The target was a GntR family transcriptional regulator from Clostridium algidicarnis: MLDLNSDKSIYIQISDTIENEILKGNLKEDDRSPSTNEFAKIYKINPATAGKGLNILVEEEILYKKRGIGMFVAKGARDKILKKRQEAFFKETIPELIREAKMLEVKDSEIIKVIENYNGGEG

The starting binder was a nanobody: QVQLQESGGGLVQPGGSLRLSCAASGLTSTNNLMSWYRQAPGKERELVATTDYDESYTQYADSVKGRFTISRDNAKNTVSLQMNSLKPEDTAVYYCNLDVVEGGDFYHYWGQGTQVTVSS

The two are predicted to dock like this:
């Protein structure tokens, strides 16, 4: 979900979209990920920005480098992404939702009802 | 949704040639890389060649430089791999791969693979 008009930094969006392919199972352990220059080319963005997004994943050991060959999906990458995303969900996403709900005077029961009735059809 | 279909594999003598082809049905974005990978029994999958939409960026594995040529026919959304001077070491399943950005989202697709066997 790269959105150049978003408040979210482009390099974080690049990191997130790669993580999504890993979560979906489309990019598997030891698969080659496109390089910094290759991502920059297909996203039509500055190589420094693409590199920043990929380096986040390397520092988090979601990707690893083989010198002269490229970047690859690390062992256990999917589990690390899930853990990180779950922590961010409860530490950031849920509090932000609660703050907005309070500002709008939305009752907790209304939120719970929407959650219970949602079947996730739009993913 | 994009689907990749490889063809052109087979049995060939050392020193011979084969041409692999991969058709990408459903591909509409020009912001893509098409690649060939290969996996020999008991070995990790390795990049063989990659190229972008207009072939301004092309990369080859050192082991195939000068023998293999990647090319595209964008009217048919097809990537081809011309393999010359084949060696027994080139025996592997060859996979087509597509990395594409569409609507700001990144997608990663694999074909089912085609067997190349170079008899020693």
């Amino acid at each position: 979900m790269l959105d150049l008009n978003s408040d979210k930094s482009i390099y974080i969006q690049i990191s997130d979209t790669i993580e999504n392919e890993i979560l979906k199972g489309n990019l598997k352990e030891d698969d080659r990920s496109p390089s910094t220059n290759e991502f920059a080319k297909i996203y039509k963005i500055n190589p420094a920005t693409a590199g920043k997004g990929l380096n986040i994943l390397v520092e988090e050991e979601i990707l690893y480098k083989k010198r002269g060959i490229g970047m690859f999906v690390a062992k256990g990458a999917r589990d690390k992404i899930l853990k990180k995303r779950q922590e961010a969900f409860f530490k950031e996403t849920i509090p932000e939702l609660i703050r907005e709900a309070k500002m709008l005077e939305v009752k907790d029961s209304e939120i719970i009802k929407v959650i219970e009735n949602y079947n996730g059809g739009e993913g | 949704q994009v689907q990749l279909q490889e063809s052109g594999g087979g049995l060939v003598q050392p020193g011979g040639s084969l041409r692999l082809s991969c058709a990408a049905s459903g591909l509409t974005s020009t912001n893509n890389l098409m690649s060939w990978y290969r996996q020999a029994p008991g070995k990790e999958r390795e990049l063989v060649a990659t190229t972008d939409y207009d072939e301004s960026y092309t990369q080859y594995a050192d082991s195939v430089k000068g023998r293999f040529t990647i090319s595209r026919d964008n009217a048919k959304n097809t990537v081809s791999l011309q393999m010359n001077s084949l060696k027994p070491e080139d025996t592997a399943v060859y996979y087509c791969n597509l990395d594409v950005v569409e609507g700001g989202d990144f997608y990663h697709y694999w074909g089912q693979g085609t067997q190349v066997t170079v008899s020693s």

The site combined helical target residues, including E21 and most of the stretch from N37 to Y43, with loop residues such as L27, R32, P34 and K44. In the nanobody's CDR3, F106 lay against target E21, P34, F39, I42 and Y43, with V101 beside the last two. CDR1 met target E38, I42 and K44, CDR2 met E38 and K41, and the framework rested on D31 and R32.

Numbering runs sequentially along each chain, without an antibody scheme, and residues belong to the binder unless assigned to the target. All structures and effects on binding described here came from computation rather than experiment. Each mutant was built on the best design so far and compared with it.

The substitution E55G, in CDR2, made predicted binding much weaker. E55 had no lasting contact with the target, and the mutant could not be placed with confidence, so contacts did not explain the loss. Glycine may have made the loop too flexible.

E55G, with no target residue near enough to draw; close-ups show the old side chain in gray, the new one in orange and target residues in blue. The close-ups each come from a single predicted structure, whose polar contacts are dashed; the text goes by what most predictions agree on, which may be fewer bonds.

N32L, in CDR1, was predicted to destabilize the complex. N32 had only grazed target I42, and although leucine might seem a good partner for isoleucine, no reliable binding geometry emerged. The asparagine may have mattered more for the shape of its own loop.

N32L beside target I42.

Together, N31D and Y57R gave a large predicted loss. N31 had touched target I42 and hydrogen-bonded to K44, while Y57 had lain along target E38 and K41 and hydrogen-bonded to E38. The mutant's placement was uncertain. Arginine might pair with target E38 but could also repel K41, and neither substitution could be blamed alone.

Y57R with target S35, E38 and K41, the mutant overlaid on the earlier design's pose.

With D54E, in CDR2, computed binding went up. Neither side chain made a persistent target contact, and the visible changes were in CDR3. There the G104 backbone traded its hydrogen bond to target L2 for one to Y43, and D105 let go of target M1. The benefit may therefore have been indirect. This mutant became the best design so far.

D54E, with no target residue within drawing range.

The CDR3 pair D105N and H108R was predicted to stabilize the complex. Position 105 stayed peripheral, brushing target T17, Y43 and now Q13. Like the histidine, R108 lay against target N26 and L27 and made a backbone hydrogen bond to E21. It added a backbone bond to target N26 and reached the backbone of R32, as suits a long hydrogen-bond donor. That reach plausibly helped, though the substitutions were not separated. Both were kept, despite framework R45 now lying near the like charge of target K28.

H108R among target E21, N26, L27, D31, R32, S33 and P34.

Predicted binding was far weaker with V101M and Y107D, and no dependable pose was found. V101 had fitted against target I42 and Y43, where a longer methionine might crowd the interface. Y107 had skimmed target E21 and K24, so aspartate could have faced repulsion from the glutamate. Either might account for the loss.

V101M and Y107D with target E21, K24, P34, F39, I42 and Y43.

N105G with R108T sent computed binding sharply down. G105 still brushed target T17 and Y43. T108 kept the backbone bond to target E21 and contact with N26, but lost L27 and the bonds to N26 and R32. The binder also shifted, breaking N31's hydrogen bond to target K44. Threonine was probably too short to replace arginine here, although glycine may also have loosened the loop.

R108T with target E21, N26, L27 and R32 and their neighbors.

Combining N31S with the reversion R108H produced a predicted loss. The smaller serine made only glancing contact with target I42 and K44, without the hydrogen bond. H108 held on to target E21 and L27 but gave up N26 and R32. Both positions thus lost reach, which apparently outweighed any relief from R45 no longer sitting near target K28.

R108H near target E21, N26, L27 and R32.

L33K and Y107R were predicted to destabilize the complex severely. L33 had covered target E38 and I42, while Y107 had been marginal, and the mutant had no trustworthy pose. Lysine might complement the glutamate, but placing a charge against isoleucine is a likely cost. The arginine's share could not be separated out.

——————————

> **WHAT THE TASK REQUIRES**: From the first line to the last, copy the data exactly.

> **OUTPUT BELOW**:
The target was a GntR family transcriptional regulator from Clostridium algidicarnis: MLDLNSDKSIYIQISDTIENEILKGNLKEDDRSPSTNEFAKIYKINPATAGKGLNILVEEEILYKKRGIGMFVAKGARDKILKKRQEAFFKETIPELIREAKMLEVKDSEIIKVIENYNGGEG

The starting binder was a nanobody: QVQLQESGGGLVQPGGSLRLSCAASGLTSTNNLMSWYRQAPGKERELVATTDYDESYTQYADSVKGRFTISRDNAKNTVSLQMNSLKPEDTAVYYCNLDVVEGGDFYHYWGQGTQVTVSS

The two are predicted to dock like this:
């Protein structure tokens, strides 16, 4: 979900979209990920920005480098992404939702009802 | 949704040639890389060649430089791999791969693979 008009930094969006392919199972352990220059080319963005997004994943050991060959999906990458995303969900996403709900005077029961009735059809 | 279909594999003598082809049905974005990978029994999958939409960026594995040529026919959304001077070491399943950005989202697709066997 790269959105150049978003408040979210482009390099974080690049990191997130790669993580999504890993979560979906489309990019598997030891698969080659496109390089910094290759991502920059297909996203039509500055190589420094693409590199920043990929380096986040390397520092988090979601990707690893083989010198002269490229970047690859690390062992256990999917589990690390899930853990990180779950922590961010409860530490950031849920509090932000609660703050907005309070500002709008939305009752907790209304939120719970929407959650219970949602079947996730739009993913 | 994009689907990749490889063809052109087979049995060939050392020193011979084969041409692999991969058709990408459903591909509409020009912001893509098409690649060939290969996996020999008991070995990790390795990049063989990659190229972008207009072939301004092309990369080859050192082991195939000068023998293999990647090319595209964008009217048919097809990537081809011309393999010359084949060696027994080139025996592997060859996979087509597509990395594409569409609507700001990144997608990663694999074909089912085609067997190349170079008899020693």
């Amino acid at each position: 979900m790269l959105d150049l008009n978003s408040d979210k930094s482009i390099y974080i969006q690049i990191s997130d979209t790669i993580e999504n392919e890993i979560l979906k199972g489309n990019l598997k352990e030891d698969d080659r990920s496109p390089s910094t220059n290759e991502f920059a080319k297909i996203y039509k963005i500055n190589p420094a920005t693409a590199g920043k997004g990929l380096n986040i994943l390397v520092e988090e050991e979601i990707l690893y480098k083989k010198r002269g060959i490229g970047m690859f999906v690390a062992k256990g990458a999917r589990d690390k992404i899930l853990k990180k995303r779950q922590e961010a969900f409860f530490k950031e996403t849920i509090p932000e939702l609660i703050r907005e709900a309070k500002m709008l005077e939305v009752k907790d029961s209304e939120i719970i009802k929407v959650i219970e009735n949602y079947n996730g059809g739009e993913g | 949704q994009v689907q990749l279909q490889e063809s052109g594999g087979g049995l060939v003598q050392p020193g011979g040639s084969l041409r692999l082809s991969c058709a990408a049905s459903g591909l509409t974005s020009t912001n893509n890389l098409m690649s060939w990978y290969r996996q020999a029994p008991g070995k990790e999958r390795e990049l063989v060649a990659t190229t972008d939409y207009d072939e301004s960026y092309t990369q080859y594995a050192d082991s195939v430089k000068g023998r293999f040529t990647i090319s595209r026919d964008n009217a048919k959304n097809t990537v081809s791999l011309q393999m010359n001077s084949l060696k027994p070491e080139d025996t592997a399943v060859y996979y087509c791969n597509l990395d594409v950005v569409e609507g700001g989202d990144f997608y990663h697709y694999w074909g089912q693979g085609t067997q190349v066997t170079v008899s020693s």

The site combined helical target residues, including E21 and most of the stretch from N37 to Y43, with loop residues such as L27, R32, P34 and K44. In the nanobody's CDR3, F106 lay against target E21, P34, F39, I42 and Y43, with V101 beside the last two. CDR1 met target E38, I42 and K44, CDR2 met E38 and K41, and the framework rested on D31 and R32.

Numbering runs sequentially along each chain, without an antibody scheme, and residues belong to the binder unless assigned to the target. All structures and effects on binding described here came from computation rather than experiment. Each mutant was built on the best design so far and compared with it.

The substitution E55G, in CDR2, made predicted binding much weaker. E55 had no lasting contact with the target, and the mutant could not be placed with confidence, so contacts did not explain the loss. Glycine may have made the loop too flexible.

E55G, with no target residue near enough to draw; close-ups show the old side chain in gray, the new one in orange and target residues in blue. The close-ups each come from a single predicted structure, whose polar contacts are dashed; the text goes by what most predictions agree on, which may be fewer bonds.

N32L, in CDR1, was predicted to destabilize the complex. N32 had only grazed target I42, and although leucine might seem a good partner for isoleucine, no reliable binding geometry emerged. The asparagine may have mattered more for the shape of its own loop.

N32L beside target I42.

Together, N31D and Y57R gave a large predicted loss. N31 had touched target I42 and hydrogen-bonded to K44, while Y57 had lain along target E38 and K41 and hydrogen-bonded to E38. The mutant's placement was uncertain. Arginine might pair with target E38 but could also repel K41, and neither substitution could be blamed alone.

Y57R with target S35, E38 and K41, the mutant overlaid on the earlier design's pose.

With D54E, in CDR2, computed binding went up. Neither side chain made a persistent target contact, and the visible changes were in CDR3. There the G104 backbone traded its hydrogen bond to target L2 for one to Y43, and D105 let go of target M1. The benefit may therefore have been indirect. This mutant became the best design so far.

D54E, with no target residue within drawing range.

The CDR3 pair D105N and H108R was predicted to stabilize the complex. Position 105 stayed peripheral, brushing target T17, Y43 and now Q13. Like the histidine, R108 lay against target N26 and L27 and made a backbone hydrogen bond to E21. It added a backbone bond to target N26 and reached the backbone of R32, as suits a long hydrogen-bond donor. That reach plausibly helped, though the substitutions were not separated. Both were kept, despite framework R45 now lying near the like charge of target K28.

H108R among target E21, N26, L27, D31, R32, S33 and P34.

Predicted binding was far weaker with V101M and Y107D, and no dependable pose was found. V101 had fitted against target I42 and Y43, where a longer methionine might crowd the interface. Y107 had skimmed target E21 and K24, so aspartate could have faced repulsion from the glutamate. Either might account for the loss.

V101M and Y107D with target E21, K24, P34, F39, I42 and Y43.

N105G with R108T sent computed binding sharply down. G105 still brushed target T17 and Y43. T108 kept the backbone bond to target E21 and contact with N26, but lost L27 and the bonds to N26 and R32. The binder also shifted, breaking N31's hydrogen bond to target K44. Threonine was probably too short to replace arginine here, although glycine may also have loosened the loop.

R108T with target E21, N26, L27 and R32 and their neighbors.

Combining N31S with the reversion R108H produced a predicted loss. The smaller serine made only glancing contact with target I42 and K44, without the hydrogen bond. H108 held on to target E21 and L27 but gave up N26 and R32. Both positions thus lost reach, which apparently outweighed any relief from R45 no longer sitting near target K28.

R108H near target E21, N26, L27 and R32.

L33K and Y107R were predicted to destabilize the complex severely. L33 had covered target E38 and I42, while Y107 had been marginal, and the mutant had no trustworthy pose. Lysine might complement the glutamate, but placing a charge against isoleucine is a likely cost. The arginine's share could not be separated out.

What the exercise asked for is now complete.